After a blizzard of affidavits from the prosecutors and FBI agents that there had been no misconduct on their part (and without having received sworn testimony to the contrary, given, at risk of their immunity, by Ms. Lewinsky and her mother), Judge Johnson withdrew her threat of sanctions. None of the allegations was “summarily rejected.” Subsequent testimony by Ms. Lewinsky and her mother made it absolutely clear that the prosecutors were in violation not just of the law but of Justice Department guidelines—by which the Office of the Independent Counsel is, in its authorizing statute, bound.

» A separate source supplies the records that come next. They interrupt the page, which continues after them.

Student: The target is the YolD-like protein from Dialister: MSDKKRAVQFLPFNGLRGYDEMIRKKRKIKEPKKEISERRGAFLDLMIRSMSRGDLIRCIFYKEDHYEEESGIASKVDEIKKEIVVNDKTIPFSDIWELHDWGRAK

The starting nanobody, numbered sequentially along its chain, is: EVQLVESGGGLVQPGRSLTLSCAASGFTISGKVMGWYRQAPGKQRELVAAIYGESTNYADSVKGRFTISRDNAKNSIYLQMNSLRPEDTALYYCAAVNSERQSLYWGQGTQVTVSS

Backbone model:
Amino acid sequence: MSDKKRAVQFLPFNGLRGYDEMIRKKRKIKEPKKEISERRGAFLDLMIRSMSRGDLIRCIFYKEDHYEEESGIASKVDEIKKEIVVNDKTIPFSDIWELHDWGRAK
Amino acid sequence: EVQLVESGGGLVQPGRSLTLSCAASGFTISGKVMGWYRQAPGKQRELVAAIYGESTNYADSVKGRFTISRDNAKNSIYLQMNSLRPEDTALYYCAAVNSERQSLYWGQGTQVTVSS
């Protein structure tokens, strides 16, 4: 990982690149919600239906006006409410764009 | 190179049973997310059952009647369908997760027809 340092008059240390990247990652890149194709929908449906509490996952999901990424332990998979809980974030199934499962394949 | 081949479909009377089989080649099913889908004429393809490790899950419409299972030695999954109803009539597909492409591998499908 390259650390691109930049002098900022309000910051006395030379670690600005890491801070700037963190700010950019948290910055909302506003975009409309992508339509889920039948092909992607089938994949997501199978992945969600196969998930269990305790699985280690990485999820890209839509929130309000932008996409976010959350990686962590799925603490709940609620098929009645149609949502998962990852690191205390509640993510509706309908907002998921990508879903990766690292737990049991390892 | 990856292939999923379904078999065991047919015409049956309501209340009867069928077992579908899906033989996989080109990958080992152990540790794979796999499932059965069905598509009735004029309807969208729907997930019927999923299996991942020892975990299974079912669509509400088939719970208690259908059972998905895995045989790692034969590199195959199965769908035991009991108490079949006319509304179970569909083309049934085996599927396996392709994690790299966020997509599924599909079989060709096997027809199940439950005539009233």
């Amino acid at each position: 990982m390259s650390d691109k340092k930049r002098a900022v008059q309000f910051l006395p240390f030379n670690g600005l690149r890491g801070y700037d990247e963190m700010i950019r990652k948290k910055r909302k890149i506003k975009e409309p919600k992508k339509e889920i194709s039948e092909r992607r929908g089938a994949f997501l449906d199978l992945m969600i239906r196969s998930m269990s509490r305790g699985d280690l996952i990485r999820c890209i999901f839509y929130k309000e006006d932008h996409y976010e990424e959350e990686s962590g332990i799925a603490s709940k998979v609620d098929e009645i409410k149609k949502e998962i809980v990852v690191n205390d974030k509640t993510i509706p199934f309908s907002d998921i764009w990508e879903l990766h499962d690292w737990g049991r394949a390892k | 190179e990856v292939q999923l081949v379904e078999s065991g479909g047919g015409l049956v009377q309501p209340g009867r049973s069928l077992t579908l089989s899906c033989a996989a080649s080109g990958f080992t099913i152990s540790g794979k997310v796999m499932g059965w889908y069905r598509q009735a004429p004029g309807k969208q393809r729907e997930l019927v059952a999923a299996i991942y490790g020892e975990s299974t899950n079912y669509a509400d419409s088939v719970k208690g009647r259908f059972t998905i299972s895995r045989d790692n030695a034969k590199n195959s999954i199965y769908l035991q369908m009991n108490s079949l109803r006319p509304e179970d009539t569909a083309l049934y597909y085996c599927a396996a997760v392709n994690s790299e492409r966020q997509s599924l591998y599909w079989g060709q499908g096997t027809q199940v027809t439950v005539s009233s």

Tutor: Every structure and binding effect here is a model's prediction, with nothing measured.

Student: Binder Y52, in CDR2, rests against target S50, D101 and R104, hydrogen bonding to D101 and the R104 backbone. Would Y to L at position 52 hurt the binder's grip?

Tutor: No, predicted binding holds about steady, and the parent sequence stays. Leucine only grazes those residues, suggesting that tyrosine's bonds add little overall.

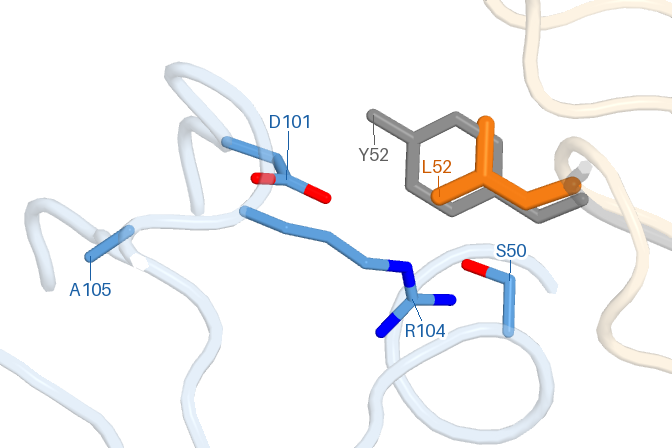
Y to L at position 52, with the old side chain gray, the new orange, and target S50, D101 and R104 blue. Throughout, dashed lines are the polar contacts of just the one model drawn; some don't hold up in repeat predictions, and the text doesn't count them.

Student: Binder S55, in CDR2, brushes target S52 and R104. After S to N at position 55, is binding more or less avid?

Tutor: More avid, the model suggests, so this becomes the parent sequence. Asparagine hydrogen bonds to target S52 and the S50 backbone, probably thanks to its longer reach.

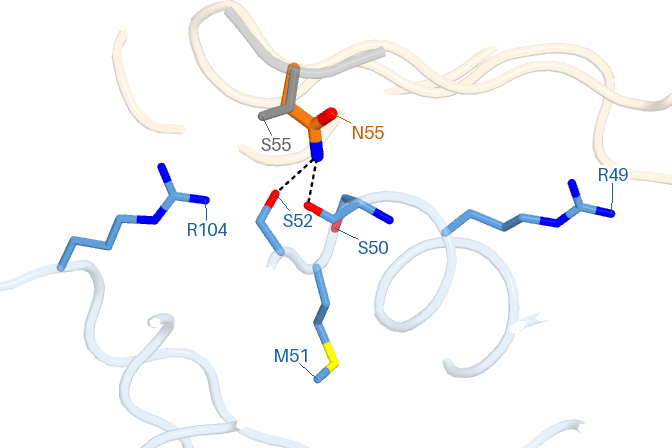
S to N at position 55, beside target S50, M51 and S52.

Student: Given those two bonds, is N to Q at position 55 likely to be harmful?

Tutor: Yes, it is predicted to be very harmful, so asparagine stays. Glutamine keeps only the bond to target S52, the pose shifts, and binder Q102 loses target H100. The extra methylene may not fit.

One has only to read the OIC’s own affidavits, In Re Sealed Case, before Judge Johnson, about what they did on the night of January 16, 1998. One constitutional standard for such detentions is whether a “reasonable man” would have known that he was free to leave. There were more than seven men, some, according to their affidavits, alternately in the room and “standing in the doorway,” while Ms. Lewinsky was alternately sobbing “hysterically” and staring “off into space.” They point out that they gave her permission to go to the bathroom and shut the door. They say that Ms. Lewinsky’s mother “thanked” them for giving Ms. Lewinsky “permission” (their word) to call her mother. They deceived her for hours with dire descriptions of what they said her legal situation was. Why did there need to be so many of them, if, as Ken Starr told the Judiciary Committee, they did not intend to “overbear”—another constitutional standard—“the will”? No reasonable person would have felt free to leave. Transcripts of the prosecutors’ own affidavits are chilling. In time, this conduct of the OIC will enter history and the law as precisely the conduct, on the part of public officials, that the Constitution was designed to protect citizens against.